Las manos de ella le rozaban la piel como una suave caricia y aliviaron al instante su cuerpo enardecido. Sintió la necesidad de contemplarla y, reparando en el gesto alarmado de ella al tratarlo, fue invadido por una intensa ola de felicidad.

Las ventanas de su cuarto habían sido abiertas de par en par dejando el aire primaveral penetrar en su dormitorio. No pudo sentirse más afortunado que en aquel instante, cuando las manos de ella se paseaban por su piel desnuda y la suave brisa acariciaba sus rostros.

Asya le pidió abrir la boca y le hizo tragar un líquido amargo, empalagoso, que supuso sería un remedio para bajarle la fiebre. Obedeció sin rechistar; se encontraba tan eufórico, que hubiese tragado veneno si ella se lo hubiera pedido. Su estado de relajación se alejó de él cuando se dispuso a reconocerle las piernas. Pasha se perturbó al saber que le vería la pierna mutilada.

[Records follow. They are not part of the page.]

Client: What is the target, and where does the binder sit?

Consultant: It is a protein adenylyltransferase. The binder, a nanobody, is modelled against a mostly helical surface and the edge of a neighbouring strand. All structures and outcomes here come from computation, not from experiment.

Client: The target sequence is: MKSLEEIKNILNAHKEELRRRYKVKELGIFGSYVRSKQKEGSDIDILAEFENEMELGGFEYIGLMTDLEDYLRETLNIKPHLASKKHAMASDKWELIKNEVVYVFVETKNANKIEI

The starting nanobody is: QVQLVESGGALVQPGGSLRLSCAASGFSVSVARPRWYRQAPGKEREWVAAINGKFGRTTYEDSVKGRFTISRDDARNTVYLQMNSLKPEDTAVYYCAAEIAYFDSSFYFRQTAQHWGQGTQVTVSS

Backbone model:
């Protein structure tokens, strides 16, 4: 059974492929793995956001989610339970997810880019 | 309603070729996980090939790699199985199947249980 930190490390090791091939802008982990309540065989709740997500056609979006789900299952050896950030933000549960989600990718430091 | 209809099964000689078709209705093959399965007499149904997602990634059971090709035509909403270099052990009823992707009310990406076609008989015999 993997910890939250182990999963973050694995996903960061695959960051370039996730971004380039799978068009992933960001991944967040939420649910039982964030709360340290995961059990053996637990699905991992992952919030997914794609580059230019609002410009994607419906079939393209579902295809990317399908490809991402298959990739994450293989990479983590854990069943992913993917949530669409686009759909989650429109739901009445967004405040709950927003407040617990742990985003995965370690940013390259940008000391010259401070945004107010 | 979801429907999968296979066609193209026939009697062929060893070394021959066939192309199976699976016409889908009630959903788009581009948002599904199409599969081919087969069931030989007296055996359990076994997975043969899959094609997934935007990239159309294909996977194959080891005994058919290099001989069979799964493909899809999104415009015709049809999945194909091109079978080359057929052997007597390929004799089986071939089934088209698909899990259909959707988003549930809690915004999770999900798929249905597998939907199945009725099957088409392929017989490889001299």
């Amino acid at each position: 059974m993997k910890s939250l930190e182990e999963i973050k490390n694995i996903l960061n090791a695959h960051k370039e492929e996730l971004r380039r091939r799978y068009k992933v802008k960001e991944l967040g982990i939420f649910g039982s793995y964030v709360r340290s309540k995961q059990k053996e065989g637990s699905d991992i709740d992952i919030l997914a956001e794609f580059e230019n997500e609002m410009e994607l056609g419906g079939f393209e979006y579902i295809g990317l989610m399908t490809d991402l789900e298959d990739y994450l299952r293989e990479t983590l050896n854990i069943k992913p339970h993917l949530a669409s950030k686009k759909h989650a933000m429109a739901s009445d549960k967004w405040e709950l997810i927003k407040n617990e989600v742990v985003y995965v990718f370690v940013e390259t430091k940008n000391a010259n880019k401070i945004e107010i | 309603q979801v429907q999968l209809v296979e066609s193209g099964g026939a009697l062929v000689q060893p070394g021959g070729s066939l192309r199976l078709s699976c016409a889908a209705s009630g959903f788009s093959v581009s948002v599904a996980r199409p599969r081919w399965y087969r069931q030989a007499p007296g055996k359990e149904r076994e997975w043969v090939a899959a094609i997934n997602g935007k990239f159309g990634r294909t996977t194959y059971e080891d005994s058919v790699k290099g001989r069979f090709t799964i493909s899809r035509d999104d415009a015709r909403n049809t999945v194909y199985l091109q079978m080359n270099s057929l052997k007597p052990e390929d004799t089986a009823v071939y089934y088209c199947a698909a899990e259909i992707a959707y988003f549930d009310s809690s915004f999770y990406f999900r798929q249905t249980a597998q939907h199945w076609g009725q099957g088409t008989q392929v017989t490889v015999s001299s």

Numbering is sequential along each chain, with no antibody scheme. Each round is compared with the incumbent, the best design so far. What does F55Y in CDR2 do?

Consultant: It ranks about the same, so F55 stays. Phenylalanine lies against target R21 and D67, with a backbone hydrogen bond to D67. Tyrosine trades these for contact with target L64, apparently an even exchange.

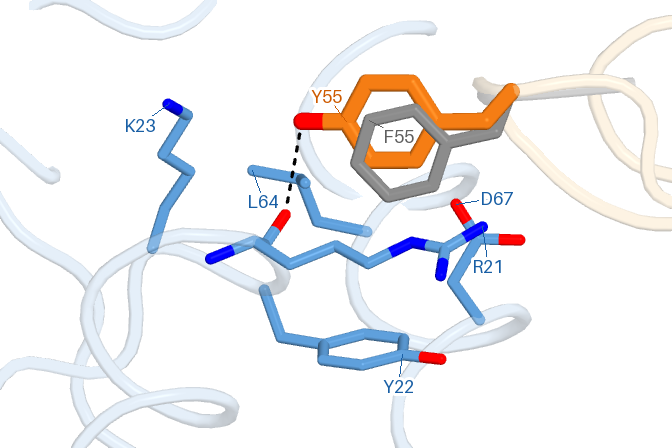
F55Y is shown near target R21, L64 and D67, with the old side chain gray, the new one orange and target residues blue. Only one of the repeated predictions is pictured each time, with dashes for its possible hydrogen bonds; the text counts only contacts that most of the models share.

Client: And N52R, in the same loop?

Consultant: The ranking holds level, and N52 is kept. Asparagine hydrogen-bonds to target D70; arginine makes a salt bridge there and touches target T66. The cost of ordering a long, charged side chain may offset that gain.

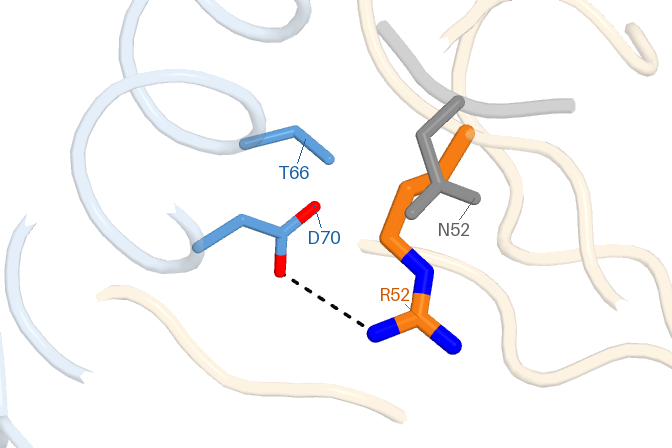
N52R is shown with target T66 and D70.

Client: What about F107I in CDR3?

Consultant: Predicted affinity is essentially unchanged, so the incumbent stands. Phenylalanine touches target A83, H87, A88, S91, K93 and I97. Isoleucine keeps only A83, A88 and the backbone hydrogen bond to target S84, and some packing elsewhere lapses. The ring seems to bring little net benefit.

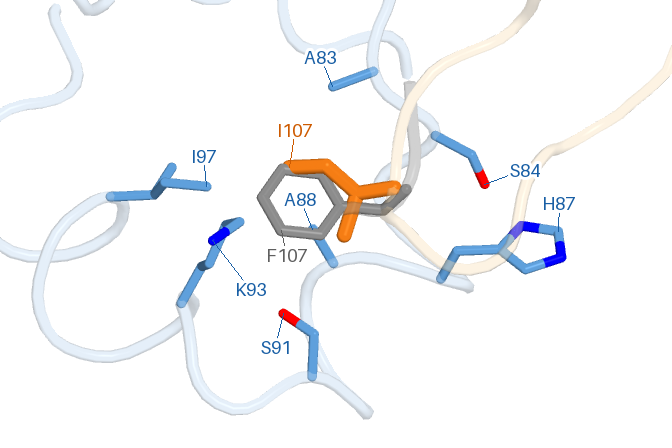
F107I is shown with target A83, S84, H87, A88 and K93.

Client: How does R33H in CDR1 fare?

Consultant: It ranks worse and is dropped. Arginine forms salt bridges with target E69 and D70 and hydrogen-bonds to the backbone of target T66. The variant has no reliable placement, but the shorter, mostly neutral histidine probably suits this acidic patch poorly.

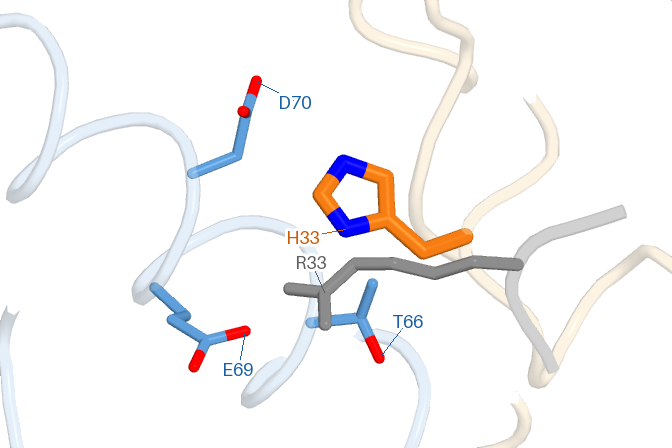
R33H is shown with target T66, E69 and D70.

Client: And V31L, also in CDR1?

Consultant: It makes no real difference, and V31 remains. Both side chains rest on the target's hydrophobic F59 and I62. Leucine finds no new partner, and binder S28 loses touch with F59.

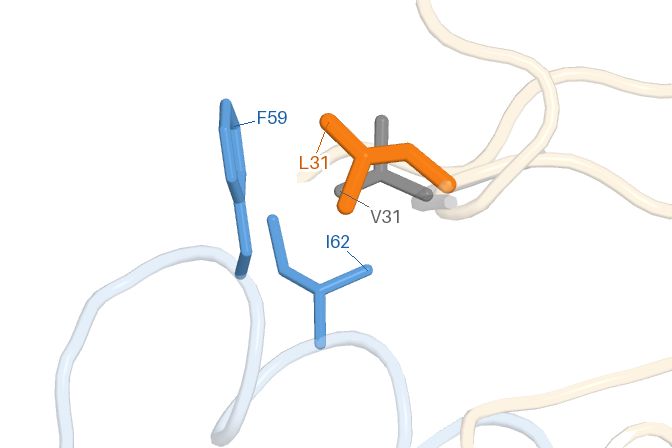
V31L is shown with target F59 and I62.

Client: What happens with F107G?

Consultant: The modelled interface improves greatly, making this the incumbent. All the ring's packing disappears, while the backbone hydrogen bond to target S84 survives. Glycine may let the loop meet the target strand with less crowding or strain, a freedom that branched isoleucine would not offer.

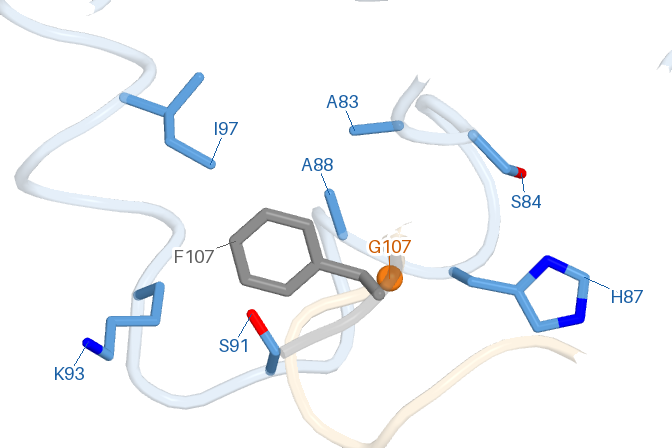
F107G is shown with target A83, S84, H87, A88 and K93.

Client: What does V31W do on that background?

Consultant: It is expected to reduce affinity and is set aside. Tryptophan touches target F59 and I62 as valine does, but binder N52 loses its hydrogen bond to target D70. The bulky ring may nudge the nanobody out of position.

La observó con atención cuando comenzó a curarle la hinchazón ya que necesitaba conocer su primera impresión sobre aquello. Saber si la disgustaría o la horrorizaría. No supo, finalmente, cuáles fueron sus verdaderos sentimientos con respeto a eso porque su semblante serio no dejó traspasar emoción alguna. Si quedó impresionada de algún modo, lo disimuló muy bien.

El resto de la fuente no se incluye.